* Exercise
Using the data below, restate exactly every line from the one with "Designer: This also" up to and including the one with "Interviewer: What happens". No picture belongs in it.

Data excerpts
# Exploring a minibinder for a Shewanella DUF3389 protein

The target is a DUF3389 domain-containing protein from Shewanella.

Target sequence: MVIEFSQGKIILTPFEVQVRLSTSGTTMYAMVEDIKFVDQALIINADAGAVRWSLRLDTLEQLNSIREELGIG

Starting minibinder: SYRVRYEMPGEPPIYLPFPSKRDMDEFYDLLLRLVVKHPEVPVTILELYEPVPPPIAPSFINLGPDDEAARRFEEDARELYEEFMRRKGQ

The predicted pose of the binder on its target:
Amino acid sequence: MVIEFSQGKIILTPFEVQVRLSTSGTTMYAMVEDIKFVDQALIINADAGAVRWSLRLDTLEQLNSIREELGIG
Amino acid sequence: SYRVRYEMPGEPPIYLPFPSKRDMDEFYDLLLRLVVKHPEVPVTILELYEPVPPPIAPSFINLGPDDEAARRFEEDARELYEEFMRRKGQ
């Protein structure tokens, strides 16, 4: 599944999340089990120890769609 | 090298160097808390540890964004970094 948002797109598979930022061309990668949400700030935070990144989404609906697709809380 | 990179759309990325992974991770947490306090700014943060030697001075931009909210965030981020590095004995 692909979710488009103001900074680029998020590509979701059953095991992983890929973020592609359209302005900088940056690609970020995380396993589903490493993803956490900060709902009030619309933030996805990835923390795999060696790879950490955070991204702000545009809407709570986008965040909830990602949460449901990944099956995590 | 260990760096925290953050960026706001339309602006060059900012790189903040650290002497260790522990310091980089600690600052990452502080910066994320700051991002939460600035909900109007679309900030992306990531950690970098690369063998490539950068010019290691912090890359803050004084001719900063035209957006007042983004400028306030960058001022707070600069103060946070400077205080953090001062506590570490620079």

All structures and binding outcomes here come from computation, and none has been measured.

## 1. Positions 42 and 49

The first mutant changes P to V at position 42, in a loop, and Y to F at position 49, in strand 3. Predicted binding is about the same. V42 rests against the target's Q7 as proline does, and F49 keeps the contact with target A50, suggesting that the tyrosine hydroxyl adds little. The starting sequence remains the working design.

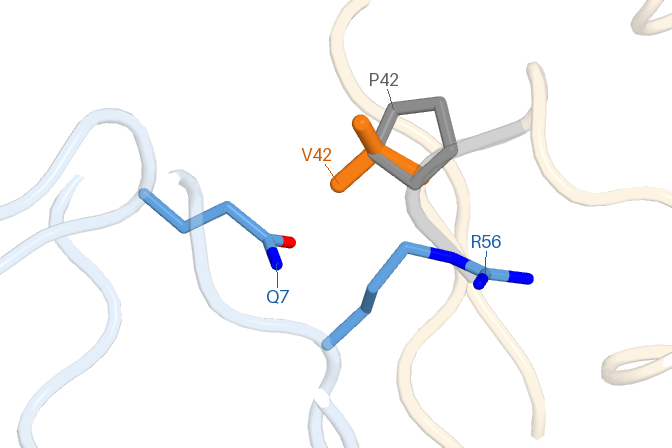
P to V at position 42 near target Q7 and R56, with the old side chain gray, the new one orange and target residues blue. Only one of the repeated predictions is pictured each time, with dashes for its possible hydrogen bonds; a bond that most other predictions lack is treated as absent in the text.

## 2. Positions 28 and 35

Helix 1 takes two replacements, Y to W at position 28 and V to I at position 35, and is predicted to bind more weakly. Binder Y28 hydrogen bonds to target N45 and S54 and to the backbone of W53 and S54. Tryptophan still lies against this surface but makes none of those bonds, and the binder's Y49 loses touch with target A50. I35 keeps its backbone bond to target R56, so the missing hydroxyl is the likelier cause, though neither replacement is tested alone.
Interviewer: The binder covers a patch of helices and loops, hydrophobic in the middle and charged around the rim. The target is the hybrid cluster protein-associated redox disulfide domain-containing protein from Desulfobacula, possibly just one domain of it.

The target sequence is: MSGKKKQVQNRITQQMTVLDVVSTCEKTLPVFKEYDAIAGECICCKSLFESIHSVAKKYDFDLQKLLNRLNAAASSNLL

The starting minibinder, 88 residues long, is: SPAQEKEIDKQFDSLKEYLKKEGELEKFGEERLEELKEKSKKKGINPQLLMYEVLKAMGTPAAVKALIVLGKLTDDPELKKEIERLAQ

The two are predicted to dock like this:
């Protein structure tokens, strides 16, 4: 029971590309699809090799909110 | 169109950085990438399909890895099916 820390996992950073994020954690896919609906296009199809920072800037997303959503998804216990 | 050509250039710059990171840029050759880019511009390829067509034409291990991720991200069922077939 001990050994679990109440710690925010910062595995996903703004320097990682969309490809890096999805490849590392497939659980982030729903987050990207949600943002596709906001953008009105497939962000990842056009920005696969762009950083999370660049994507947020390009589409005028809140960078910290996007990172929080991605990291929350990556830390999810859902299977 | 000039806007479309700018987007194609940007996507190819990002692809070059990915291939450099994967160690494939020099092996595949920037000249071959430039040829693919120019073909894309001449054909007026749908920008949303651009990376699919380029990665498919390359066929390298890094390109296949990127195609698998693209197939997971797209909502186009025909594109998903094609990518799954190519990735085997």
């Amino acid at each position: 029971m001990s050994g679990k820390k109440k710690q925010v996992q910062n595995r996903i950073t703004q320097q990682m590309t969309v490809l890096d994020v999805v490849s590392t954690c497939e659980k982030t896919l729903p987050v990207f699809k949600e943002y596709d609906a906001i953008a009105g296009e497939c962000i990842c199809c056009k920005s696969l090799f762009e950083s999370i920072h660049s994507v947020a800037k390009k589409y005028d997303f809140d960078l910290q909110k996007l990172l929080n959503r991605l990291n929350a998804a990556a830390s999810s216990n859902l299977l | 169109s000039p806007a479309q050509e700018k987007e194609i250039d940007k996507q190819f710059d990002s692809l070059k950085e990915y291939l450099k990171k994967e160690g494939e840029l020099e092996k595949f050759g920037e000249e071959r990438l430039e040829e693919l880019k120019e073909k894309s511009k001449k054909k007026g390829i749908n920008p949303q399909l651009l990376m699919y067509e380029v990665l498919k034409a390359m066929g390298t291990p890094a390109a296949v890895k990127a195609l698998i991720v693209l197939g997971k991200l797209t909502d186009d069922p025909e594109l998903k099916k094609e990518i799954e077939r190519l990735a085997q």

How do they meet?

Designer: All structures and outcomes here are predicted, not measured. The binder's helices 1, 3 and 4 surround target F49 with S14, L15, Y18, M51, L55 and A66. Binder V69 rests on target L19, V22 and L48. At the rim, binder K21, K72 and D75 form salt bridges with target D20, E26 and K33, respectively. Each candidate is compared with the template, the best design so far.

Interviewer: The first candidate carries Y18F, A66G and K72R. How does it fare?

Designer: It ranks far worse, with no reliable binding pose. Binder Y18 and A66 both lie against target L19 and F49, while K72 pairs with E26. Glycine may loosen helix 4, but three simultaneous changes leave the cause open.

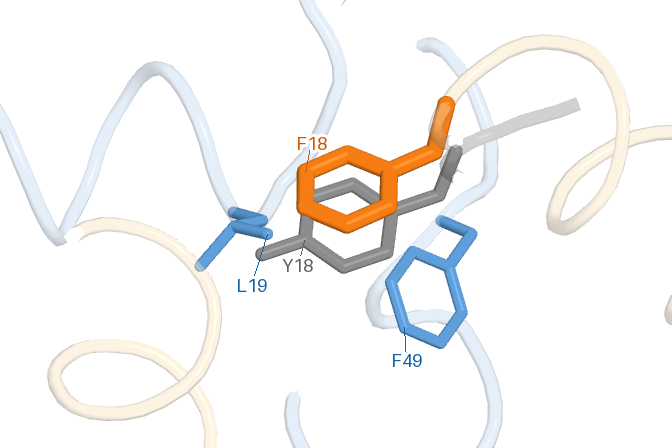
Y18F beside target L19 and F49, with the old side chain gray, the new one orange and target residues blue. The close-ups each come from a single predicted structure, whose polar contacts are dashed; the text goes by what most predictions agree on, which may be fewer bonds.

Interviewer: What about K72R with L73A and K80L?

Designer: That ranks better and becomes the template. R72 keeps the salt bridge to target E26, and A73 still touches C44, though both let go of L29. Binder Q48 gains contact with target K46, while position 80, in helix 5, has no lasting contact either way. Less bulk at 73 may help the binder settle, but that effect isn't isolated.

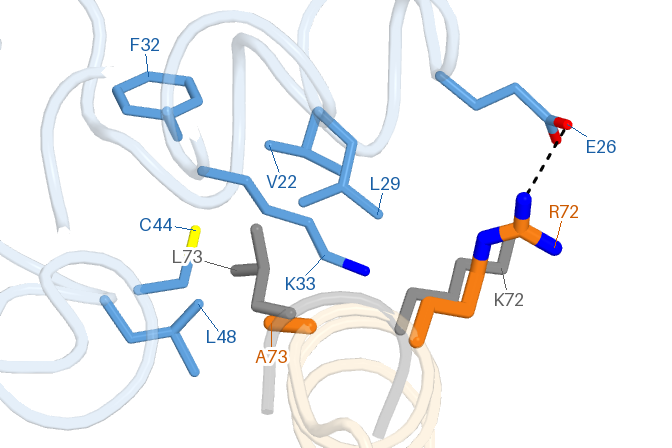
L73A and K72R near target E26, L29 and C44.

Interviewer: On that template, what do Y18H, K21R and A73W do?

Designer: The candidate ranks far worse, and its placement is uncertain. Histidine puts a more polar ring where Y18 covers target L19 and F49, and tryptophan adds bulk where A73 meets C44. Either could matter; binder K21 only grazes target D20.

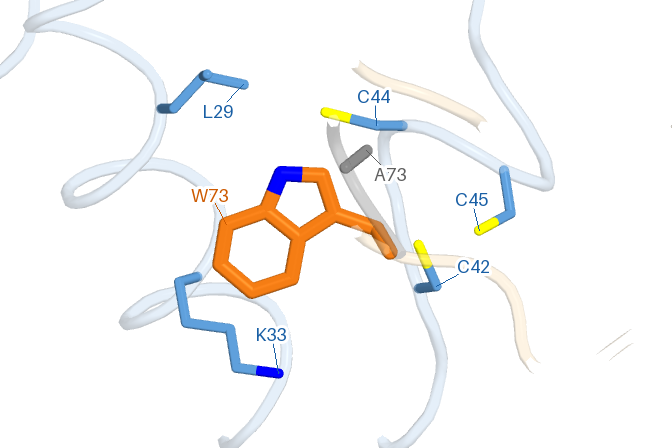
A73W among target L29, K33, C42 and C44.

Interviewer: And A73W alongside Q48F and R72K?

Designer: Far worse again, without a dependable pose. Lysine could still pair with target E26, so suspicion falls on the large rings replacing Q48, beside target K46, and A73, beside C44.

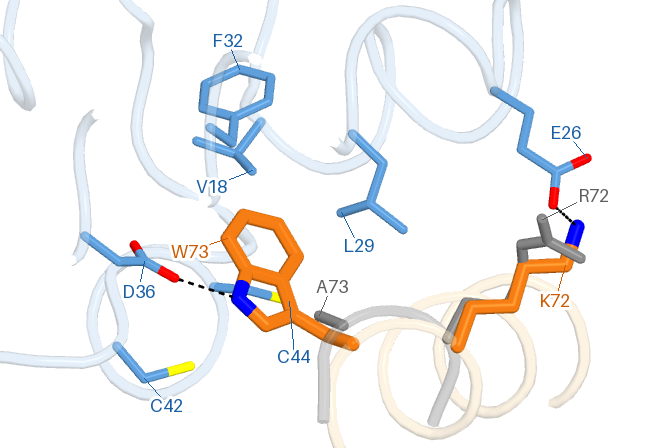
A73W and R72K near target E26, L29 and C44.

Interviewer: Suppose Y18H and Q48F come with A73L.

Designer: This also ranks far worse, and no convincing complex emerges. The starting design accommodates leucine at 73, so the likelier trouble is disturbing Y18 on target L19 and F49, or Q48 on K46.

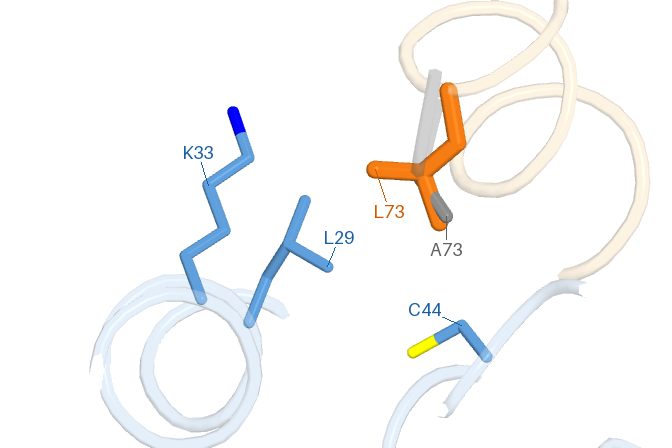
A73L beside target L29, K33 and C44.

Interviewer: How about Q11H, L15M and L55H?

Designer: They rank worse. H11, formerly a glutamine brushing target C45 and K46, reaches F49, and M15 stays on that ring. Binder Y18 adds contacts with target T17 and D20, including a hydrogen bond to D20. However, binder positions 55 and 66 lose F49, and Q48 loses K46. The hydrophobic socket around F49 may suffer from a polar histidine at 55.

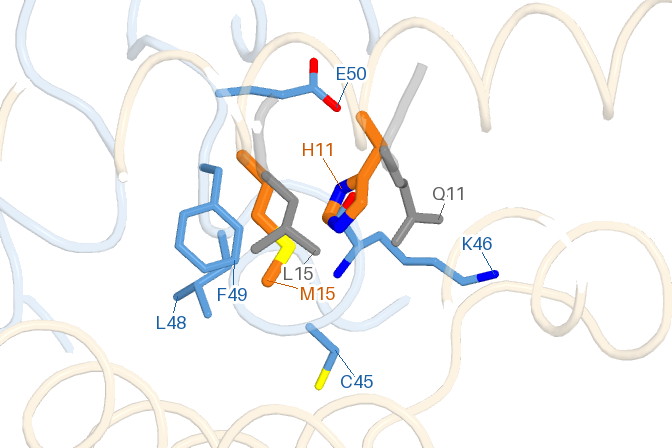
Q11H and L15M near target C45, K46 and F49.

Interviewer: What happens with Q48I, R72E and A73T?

* * *

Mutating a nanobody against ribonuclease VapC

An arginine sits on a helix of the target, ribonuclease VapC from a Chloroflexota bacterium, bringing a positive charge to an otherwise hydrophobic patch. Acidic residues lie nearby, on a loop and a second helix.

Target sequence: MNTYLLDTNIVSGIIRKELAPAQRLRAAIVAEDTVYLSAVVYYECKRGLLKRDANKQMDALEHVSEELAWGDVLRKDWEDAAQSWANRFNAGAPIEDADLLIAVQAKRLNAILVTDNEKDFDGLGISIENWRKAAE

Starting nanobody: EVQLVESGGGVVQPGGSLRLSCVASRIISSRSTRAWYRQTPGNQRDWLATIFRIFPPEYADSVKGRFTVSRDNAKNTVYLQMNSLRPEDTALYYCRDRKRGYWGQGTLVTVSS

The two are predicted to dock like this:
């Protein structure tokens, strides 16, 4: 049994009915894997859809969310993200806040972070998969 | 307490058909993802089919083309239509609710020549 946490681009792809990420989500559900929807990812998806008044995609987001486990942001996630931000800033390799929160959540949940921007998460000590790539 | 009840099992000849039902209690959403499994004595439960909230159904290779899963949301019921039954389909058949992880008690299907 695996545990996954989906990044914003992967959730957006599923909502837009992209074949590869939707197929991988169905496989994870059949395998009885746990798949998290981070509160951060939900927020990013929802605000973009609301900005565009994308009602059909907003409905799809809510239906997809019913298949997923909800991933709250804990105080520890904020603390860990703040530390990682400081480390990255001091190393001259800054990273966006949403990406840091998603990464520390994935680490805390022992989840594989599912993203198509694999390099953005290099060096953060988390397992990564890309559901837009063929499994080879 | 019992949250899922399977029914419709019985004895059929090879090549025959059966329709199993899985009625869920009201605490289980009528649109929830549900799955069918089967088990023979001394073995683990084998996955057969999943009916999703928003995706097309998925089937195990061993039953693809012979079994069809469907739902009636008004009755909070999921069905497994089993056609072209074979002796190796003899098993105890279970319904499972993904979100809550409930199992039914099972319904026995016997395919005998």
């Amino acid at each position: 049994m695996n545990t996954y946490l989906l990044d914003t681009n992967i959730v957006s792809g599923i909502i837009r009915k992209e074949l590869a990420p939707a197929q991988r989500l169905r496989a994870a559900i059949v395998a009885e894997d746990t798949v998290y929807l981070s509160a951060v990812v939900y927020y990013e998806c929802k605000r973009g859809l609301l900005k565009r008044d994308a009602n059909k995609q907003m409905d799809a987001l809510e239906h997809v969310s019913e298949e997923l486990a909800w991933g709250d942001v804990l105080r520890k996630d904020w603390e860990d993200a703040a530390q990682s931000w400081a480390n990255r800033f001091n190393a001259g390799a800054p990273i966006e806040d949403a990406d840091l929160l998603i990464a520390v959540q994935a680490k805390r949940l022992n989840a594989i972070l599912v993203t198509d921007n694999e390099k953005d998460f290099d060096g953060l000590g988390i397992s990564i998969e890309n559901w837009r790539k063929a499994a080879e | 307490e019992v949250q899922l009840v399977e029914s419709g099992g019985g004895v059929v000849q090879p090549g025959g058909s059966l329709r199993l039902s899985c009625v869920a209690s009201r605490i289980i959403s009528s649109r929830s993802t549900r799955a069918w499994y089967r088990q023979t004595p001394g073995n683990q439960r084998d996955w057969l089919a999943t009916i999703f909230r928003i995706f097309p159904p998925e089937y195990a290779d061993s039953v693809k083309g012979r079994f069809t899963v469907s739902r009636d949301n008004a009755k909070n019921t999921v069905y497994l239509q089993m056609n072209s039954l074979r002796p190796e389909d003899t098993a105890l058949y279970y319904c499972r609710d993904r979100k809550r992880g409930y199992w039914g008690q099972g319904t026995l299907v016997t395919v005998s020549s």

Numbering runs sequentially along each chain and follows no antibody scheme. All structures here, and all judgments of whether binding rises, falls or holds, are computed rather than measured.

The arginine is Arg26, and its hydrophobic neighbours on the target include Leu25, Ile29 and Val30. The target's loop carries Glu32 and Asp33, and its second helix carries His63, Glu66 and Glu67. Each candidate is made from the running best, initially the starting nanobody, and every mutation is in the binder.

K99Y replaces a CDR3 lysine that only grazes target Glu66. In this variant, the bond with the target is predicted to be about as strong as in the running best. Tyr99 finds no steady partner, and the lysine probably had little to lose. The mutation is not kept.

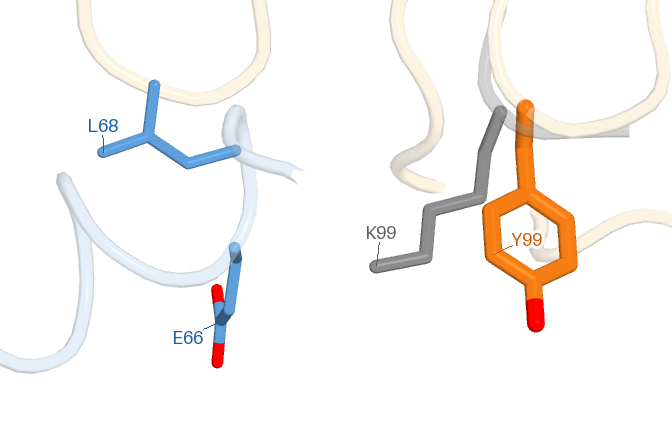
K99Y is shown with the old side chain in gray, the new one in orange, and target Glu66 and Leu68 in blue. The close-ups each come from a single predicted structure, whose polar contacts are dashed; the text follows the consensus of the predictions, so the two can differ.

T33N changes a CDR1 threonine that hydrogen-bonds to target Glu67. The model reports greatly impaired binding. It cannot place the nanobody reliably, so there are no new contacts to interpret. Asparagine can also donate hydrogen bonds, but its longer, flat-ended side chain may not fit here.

* Exercise result
Designer: This also ranks far worse, and no convincing complex emerges. The starting design accommodates leucine at 73, so the likelier trouble is disturbing Y18 on target L19 and F49, or Q48 on K46.

A73L beside target L29, K33 and C44.

Interviewer: How about Q11H, L15M and L55H?

Designer: They rank worse. H11, formerly a glutamine brushing target C45 and K46, reaches F49, and M15 stays on that ring. Binder Y18 adds contacts with target T17 and D20, including a hydrogen bond to D20. However, binder positions 55 and 66 lose F49, and Q48 loses K46. The hydrophobic socket around F49 may suffer from a polar histidine at 55.

Q11H and L15M near target C45, K46 and F49.

Interviewer: What happens with Q48I, R72E and A73T?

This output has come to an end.